[Data excerpts]
• • • • • • •
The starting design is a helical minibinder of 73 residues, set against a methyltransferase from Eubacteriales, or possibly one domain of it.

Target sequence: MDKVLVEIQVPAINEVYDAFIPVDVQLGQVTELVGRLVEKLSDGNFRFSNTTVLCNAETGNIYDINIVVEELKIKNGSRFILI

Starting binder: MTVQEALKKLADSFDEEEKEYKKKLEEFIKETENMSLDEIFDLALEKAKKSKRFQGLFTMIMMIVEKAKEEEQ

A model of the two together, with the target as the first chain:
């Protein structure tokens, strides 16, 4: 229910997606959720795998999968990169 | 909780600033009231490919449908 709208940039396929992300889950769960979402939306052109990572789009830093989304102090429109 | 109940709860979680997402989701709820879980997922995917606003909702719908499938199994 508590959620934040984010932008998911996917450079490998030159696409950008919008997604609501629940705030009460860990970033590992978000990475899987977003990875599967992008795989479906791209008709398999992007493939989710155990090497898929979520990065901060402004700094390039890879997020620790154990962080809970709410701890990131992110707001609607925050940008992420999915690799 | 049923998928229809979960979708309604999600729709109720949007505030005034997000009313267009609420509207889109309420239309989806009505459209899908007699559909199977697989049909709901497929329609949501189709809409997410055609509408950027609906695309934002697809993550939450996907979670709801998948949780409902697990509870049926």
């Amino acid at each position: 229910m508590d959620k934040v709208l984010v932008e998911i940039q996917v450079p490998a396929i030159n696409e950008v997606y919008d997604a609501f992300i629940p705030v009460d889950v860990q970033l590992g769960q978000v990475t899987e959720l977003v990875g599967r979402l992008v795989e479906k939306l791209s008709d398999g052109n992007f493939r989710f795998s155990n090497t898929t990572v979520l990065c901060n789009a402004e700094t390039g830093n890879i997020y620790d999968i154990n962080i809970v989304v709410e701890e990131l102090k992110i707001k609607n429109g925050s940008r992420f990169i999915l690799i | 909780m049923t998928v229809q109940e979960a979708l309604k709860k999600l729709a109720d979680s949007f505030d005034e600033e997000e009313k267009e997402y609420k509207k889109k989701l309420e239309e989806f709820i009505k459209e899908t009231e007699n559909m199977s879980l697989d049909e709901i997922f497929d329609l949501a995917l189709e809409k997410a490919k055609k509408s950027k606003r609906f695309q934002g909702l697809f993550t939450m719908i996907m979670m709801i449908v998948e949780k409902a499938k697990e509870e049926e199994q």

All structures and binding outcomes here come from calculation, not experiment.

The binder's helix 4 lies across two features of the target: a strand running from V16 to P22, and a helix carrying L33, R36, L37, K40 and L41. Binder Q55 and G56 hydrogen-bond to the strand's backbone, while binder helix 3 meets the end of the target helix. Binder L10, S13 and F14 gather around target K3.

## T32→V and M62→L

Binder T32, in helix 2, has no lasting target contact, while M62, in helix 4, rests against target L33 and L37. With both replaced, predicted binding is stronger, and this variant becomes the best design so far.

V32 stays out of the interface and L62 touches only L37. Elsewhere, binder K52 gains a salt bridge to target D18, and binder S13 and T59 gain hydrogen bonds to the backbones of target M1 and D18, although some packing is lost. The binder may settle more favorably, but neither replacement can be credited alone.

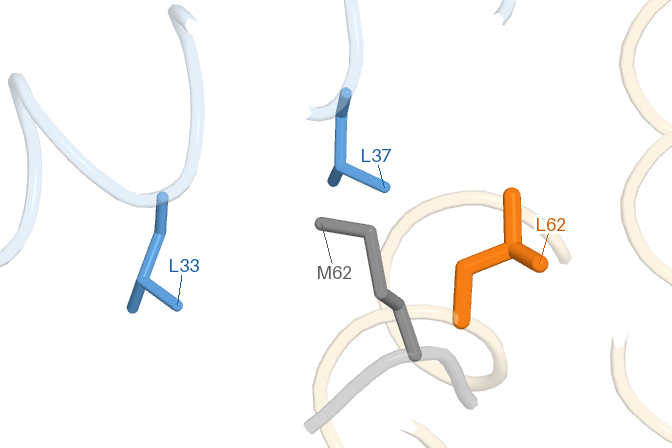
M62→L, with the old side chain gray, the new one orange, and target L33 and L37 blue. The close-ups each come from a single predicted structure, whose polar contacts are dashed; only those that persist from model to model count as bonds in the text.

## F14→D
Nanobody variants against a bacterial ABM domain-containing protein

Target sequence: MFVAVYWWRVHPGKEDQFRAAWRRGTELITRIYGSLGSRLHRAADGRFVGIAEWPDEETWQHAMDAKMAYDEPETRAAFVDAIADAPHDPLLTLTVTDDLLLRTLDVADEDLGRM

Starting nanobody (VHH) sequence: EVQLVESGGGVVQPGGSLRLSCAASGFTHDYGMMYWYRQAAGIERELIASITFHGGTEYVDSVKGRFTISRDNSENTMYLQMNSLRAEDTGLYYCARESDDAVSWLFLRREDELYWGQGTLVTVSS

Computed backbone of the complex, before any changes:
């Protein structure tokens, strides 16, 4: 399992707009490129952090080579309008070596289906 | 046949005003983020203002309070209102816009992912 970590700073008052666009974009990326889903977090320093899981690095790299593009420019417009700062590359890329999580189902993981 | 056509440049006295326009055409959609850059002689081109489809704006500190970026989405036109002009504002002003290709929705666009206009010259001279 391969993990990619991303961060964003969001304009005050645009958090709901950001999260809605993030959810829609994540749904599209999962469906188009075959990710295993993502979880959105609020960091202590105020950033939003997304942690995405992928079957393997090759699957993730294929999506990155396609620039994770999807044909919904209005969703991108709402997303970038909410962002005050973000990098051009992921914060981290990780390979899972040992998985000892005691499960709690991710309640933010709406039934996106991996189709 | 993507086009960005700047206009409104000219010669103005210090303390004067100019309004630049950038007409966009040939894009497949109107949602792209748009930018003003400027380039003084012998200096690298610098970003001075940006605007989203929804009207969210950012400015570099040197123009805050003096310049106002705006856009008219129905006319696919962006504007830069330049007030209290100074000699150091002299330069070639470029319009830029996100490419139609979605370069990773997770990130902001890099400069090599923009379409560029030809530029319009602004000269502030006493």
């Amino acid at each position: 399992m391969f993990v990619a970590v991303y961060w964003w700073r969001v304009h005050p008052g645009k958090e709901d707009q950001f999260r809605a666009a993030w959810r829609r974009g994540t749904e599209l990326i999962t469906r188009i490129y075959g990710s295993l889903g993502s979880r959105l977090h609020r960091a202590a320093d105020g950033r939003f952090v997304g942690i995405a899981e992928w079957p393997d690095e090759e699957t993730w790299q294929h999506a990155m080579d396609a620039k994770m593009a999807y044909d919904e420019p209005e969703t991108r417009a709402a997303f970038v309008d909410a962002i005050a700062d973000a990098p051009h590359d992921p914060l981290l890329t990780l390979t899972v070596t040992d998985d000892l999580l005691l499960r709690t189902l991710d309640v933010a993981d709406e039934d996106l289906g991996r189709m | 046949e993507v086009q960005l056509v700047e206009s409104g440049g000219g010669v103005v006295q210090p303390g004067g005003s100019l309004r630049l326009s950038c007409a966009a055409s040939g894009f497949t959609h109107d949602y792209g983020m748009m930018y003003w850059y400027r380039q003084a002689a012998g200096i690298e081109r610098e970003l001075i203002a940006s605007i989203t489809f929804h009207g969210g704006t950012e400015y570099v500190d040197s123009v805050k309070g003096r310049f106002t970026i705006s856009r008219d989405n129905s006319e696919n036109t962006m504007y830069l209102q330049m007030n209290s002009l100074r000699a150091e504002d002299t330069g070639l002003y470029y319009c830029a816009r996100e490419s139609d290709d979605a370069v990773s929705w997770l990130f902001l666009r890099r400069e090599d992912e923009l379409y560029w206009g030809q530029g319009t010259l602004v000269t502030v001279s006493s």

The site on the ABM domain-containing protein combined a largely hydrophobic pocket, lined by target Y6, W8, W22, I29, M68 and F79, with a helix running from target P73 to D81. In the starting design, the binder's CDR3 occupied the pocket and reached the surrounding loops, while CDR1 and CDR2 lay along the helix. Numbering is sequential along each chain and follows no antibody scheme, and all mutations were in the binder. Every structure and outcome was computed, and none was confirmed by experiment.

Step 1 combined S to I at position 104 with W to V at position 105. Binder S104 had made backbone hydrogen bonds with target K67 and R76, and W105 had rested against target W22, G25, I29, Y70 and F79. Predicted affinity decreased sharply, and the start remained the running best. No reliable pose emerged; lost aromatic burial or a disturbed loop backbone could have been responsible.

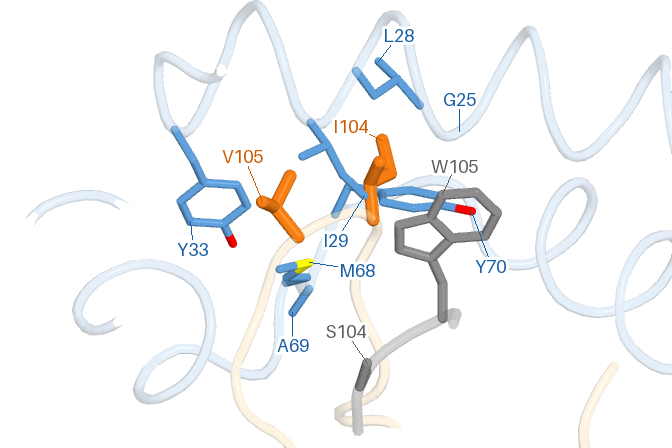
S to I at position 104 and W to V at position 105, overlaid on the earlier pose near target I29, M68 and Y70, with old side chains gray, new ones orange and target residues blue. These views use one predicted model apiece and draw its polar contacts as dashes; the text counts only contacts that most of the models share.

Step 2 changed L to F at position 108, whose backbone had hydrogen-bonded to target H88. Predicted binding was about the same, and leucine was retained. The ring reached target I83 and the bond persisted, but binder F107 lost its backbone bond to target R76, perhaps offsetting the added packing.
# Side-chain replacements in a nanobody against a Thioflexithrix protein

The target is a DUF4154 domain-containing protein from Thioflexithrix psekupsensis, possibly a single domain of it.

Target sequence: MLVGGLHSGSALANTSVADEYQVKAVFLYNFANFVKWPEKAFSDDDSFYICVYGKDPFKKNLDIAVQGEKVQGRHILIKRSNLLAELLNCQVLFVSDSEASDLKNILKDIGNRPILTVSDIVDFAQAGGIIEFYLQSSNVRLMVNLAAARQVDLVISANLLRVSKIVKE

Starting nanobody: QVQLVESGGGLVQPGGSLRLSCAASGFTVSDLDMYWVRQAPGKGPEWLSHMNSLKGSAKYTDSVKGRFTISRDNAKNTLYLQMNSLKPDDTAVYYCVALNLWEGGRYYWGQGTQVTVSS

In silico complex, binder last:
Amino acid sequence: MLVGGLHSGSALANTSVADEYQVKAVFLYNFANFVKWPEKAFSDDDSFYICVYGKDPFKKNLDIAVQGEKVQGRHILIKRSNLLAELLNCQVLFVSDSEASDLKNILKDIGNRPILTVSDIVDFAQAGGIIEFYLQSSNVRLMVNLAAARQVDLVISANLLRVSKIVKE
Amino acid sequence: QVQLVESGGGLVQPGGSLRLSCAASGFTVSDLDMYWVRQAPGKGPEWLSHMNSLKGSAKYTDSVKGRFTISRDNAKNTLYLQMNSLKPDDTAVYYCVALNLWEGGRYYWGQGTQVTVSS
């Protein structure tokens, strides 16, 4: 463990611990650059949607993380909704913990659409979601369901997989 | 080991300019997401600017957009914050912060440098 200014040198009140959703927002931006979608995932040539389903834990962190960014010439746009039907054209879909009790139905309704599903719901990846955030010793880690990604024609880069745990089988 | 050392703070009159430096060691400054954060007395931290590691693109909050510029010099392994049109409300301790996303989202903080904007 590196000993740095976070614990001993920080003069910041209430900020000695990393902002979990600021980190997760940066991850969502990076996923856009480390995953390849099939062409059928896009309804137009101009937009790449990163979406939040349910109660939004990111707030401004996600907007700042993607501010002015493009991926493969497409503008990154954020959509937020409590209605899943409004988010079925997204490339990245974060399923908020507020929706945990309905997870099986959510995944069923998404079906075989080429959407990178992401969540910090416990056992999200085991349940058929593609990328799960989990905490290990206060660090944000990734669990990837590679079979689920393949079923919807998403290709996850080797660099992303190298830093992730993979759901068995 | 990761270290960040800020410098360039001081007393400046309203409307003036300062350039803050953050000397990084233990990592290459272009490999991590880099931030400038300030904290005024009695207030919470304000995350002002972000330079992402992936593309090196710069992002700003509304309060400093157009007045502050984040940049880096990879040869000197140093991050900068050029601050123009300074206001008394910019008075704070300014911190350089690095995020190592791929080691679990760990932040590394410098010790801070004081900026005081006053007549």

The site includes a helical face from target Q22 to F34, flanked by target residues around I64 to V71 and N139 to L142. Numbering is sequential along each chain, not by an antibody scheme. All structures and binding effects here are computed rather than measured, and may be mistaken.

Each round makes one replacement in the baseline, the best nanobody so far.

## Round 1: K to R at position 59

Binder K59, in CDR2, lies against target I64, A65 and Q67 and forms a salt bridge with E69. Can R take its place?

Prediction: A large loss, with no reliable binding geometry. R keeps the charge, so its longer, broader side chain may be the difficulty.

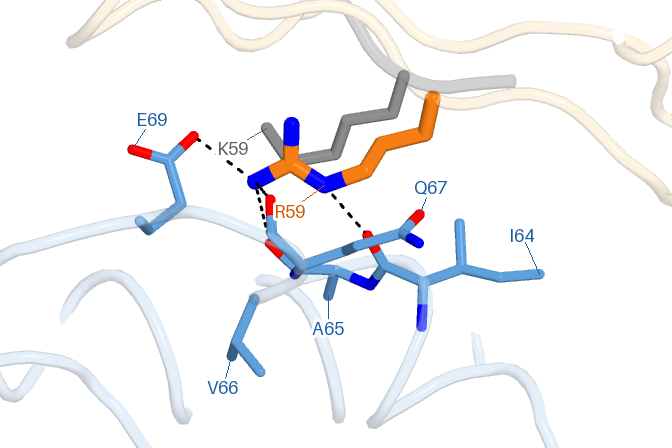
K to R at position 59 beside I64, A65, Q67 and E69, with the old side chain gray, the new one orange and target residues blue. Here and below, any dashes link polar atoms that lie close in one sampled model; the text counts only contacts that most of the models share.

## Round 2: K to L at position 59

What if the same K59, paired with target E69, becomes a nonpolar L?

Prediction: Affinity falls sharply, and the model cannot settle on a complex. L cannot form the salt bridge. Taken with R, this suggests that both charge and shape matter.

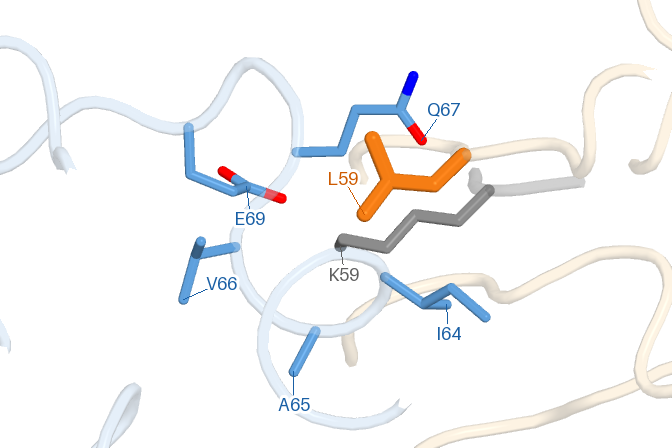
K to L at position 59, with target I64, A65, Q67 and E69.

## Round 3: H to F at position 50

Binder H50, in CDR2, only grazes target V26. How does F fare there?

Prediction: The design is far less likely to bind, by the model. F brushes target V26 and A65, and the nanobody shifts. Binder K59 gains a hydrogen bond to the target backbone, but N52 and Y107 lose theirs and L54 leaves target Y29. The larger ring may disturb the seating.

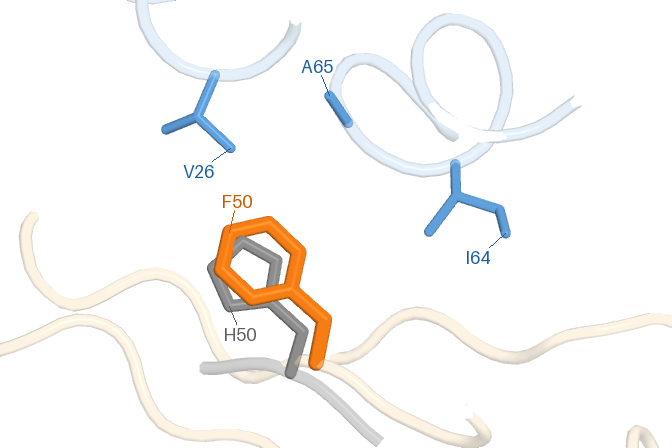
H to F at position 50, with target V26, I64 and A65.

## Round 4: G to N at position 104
• • • • • • •
Filter the data, keeping only the lines that contain "QVQLVESGGGLVQPGGSLRLSCAASGFTVSDLDMYWVRQAPGKGPEWLSHMNSLKGSAKYTDSVKGRFTISRDNAKNTLYLQMNSLKPDDTAVYYCVALNLWEGGRYYWGQGTQVTVSS".

» Solution to this exercise:
Starting nanobody: QVQLVESGGGLVQPGGSLRLSCAASGFTVSDLDMYWVRQAPGKGPEWLSHMNSLKGSAKYTDSVKGRFTISRDNAKNTLYLQMNSLKPDDTAVYYCVALNLWEGGRYYWGQGTQVTVSS
Amino acid sequence: QVQLVESGGGLVQPGGSLRLSCAASGFTVSDLDMYWVRQAPGKGPEWLSHMNSLKGSAKYTDSVKGRFTISRDNAKNTLYLQMNSLKPDDTAVYYCVALNLWEGGRYYWGQGTQVTVSS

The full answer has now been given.